The next phase is the actual fabrication, made from sheets of pre-cut, pre-impregnated carbon fibre, which are carefully laid inside the molds. Tooling refers to making the molds and parts used to produce the OCLV Carbon frames. The tooling is based on digital prototypes and all of the TTX tooling was created in-house at Trek’s Advanced Concept Group prototype shop in downtown Waterloo. Both engineers and programmers use robotic CNC machines that carve the molds out of billet aluminum. Mold making is the expensive part of the process. It is thereby vital orientate the carbon fibre sheets in pre determined directions in order to achieve the desired strength. A total of 5 layers of carbon fibre are laid, forming the outer skin of the chassis (to achieve a final, cured thickness of 1mm, a total of 3-4 layers of carbon fibre must be laid down)

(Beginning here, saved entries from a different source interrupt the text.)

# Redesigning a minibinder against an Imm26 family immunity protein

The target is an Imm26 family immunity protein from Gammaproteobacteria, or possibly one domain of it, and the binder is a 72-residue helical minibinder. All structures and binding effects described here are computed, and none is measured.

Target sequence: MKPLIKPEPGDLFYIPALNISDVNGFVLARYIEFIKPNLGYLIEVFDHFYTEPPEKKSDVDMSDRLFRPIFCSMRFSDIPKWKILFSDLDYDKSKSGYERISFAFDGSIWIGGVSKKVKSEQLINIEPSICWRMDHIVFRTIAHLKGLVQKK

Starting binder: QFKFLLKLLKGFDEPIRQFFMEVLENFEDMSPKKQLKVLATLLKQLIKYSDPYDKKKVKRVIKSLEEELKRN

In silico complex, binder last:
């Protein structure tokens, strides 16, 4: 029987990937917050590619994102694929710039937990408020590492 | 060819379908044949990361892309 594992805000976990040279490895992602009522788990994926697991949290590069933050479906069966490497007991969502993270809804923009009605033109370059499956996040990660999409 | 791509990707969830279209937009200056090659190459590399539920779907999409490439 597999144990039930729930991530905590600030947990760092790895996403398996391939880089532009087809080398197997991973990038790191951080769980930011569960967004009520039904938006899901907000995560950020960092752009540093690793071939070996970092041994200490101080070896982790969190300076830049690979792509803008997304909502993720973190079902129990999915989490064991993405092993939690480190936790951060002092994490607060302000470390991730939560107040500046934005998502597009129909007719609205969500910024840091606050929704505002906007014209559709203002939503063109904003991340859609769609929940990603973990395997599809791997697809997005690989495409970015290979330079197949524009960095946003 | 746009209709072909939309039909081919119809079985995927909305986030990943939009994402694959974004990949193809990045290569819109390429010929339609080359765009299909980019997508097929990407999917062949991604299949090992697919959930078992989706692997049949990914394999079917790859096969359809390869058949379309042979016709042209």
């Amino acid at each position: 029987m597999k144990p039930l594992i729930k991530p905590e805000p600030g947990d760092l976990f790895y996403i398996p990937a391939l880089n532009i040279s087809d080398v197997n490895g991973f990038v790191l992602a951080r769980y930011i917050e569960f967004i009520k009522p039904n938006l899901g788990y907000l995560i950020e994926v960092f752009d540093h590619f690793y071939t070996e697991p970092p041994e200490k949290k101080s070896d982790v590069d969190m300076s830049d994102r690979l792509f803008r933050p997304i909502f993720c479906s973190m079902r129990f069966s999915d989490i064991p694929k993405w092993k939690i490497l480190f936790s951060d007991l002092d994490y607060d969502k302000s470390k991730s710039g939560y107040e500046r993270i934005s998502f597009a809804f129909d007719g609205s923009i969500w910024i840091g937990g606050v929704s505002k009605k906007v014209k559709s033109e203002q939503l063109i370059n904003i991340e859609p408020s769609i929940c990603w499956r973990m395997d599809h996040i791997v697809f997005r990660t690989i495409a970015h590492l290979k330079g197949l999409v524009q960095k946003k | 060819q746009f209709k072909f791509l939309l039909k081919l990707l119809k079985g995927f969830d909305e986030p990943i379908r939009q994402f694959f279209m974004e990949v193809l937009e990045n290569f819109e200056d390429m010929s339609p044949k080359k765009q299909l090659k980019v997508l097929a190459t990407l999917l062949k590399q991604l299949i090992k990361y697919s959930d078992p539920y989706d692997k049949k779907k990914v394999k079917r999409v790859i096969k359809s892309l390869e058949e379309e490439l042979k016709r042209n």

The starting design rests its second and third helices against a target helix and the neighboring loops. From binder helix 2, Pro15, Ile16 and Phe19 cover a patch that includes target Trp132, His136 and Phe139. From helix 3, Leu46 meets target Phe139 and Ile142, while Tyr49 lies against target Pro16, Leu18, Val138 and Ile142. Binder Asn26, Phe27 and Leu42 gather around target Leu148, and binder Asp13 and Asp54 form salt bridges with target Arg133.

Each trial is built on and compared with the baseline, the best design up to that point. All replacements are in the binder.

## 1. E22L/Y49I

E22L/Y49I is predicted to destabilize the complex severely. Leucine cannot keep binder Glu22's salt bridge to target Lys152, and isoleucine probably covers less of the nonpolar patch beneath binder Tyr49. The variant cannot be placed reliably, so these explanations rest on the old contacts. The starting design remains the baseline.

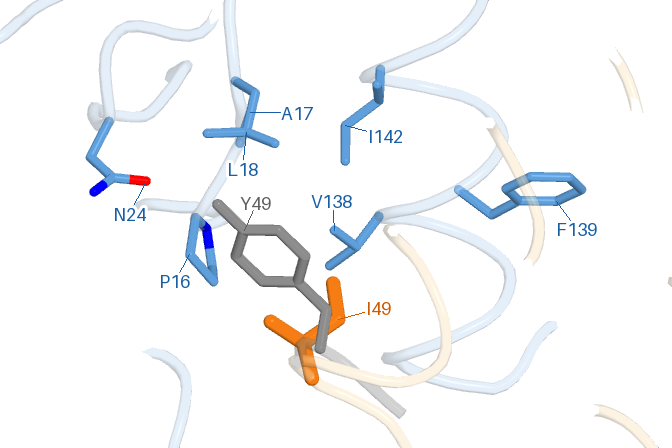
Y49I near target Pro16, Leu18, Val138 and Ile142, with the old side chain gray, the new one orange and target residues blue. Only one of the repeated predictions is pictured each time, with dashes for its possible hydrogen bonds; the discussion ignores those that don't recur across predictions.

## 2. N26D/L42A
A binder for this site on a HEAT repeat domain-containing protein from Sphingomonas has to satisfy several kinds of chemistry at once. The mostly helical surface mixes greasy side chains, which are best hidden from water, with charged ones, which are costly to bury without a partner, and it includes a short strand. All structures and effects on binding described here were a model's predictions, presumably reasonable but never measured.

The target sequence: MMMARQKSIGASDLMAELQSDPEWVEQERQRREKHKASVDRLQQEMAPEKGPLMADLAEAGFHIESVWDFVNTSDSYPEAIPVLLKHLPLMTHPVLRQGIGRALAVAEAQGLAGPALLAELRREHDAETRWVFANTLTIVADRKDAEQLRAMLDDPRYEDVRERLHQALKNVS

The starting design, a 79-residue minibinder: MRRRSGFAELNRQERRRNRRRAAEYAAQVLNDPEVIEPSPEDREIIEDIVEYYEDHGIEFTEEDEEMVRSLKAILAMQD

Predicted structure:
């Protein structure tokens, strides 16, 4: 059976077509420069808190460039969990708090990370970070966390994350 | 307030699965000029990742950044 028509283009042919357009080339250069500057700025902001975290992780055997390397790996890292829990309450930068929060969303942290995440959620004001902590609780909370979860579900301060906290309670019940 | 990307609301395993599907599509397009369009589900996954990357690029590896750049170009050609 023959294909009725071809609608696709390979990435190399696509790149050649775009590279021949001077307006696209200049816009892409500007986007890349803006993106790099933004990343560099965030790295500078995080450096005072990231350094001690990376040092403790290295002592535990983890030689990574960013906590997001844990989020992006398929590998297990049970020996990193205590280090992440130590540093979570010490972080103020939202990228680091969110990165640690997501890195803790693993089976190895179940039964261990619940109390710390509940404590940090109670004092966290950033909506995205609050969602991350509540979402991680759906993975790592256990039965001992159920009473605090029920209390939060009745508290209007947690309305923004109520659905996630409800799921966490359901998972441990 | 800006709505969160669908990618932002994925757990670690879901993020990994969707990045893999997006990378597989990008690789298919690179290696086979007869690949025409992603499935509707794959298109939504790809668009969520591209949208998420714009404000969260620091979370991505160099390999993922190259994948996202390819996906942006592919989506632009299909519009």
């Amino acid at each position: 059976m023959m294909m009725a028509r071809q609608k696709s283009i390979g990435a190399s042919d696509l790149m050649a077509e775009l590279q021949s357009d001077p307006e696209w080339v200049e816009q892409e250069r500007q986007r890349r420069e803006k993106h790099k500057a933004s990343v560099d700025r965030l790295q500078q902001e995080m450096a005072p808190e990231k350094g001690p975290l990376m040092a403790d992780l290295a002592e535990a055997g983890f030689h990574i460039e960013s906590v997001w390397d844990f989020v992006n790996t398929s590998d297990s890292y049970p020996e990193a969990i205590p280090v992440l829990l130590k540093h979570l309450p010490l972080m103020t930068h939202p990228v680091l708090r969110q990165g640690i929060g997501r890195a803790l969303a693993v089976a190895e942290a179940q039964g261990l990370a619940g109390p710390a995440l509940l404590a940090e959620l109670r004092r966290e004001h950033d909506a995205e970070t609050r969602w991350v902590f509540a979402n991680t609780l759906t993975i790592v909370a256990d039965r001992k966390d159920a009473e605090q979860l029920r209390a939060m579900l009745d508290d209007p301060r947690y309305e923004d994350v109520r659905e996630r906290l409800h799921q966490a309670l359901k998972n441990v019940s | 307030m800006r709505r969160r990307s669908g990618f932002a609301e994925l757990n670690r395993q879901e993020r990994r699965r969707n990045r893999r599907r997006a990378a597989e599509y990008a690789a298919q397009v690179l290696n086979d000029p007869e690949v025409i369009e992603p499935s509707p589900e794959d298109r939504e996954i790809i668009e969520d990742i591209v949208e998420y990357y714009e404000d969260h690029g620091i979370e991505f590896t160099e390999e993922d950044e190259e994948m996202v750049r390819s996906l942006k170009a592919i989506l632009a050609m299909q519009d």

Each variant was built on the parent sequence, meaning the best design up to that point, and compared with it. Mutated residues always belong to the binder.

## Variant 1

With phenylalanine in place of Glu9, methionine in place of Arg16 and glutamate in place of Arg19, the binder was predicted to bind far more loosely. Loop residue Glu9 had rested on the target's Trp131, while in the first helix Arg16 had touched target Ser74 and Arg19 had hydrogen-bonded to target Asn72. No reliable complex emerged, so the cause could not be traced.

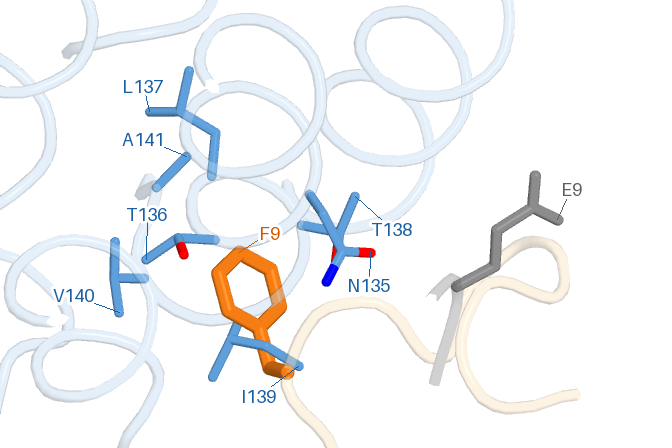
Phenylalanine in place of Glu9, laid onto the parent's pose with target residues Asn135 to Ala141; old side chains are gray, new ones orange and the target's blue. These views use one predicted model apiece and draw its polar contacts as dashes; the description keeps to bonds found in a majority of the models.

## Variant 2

The next stage of the process is to cure the carbon fibre in an autoclave. This exposes the carbon fibre to a number of temperature / pressure cycles according to the specific requirements of the materials and components being processed. During this treatment, the resin impregnated in the carbon fibre flows into the surrounding fibres and is activated, thereby curing the carbon fibre. Once the outer skin has been cured and cooled down, a honeyomb layer of aluminium is fixed onto the outer skin by a sheet of resin to ensure the materials stick stongly together. The chassis panel then returns to the autoclave for curing. After having cooled down again, one more layer, consisting of a number of pre-impregnated carbon fibre sheet is placed on top the existing skin, and again treated in the autoclave for a final time.

Trek invested millions of dollars and 15 years in perfecting their patented OCLV carbon fibre technology process. If there are any air bubbles in the laminate, these create voids (air pockets within the structure) or weak spots. According to Trek, the approved aircraft industry spec for carbon laminate is under 2% voids. Trek OCLV frames average fewer than 1% voids.